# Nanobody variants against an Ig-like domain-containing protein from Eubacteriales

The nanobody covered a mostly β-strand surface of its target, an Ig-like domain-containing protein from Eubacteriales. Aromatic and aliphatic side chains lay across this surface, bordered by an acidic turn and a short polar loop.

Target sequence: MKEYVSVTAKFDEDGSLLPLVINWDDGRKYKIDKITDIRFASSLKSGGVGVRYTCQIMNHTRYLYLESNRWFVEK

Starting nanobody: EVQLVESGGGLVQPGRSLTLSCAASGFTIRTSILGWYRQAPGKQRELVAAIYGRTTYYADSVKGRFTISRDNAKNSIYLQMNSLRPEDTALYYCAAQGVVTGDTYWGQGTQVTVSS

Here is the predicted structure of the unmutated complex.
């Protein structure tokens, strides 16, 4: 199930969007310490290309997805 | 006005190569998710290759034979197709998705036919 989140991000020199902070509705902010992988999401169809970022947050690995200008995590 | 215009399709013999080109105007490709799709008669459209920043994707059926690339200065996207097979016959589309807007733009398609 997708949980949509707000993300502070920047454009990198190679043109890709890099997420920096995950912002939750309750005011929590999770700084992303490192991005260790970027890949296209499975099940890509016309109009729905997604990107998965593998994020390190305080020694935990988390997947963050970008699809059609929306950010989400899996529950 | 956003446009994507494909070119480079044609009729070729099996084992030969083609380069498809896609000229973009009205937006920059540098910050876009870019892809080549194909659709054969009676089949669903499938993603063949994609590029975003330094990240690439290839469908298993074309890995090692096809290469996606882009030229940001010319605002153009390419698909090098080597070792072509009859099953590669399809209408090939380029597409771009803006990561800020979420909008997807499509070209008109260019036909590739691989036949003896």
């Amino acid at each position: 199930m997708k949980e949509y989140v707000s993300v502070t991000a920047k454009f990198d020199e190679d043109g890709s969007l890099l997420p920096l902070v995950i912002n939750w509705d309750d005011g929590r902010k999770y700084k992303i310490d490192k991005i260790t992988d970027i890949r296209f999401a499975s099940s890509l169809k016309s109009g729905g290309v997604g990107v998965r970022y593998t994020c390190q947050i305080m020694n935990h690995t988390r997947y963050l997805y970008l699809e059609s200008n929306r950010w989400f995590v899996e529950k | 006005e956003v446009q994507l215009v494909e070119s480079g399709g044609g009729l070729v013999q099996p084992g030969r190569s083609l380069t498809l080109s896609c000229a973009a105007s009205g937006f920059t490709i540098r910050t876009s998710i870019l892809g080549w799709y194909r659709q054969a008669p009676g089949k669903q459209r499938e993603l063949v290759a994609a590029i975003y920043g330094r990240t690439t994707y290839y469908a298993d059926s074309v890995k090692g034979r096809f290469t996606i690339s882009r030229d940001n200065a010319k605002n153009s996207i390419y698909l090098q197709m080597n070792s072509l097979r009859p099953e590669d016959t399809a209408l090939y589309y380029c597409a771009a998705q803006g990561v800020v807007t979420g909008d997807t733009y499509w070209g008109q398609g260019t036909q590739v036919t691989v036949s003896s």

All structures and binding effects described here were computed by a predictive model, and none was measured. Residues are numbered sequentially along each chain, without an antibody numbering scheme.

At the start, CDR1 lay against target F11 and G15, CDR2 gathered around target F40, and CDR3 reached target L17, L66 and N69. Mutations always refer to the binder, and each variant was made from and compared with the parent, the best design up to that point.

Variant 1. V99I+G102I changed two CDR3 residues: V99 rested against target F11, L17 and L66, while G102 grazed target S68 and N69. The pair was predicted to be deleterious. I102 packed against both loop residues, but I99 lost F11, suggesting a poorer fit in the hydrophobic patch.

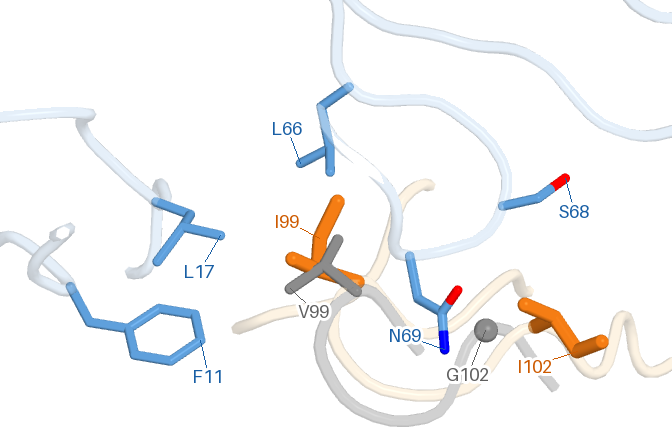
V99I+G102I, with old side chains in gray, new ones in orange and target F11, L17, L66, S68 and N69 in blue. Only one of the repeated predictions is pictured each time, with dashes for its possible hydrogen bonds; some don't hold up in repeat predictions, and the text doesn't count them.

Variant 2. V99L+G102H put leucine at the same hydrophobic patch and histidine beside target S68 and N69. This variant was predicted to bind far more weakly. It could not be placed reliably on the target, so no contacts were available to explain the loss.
------------------------------------------------------------------------
▸ **Try it**
Everything from the first line above through the line that contains "The nanobody covered" should be duplicated exactly, please, and nothing beyond it.

▸ **The completed task**
# Nanobody variants against an Ig-like domain-containing protein from Eubacteriales

The nanobody covered a mostly β-strand surface of its target, an Ig-like domain-containing protein from Eubacteriales. Aromatic and aliphatic side chains lay across this surface, bordered by an acidic turn and a short polar loop.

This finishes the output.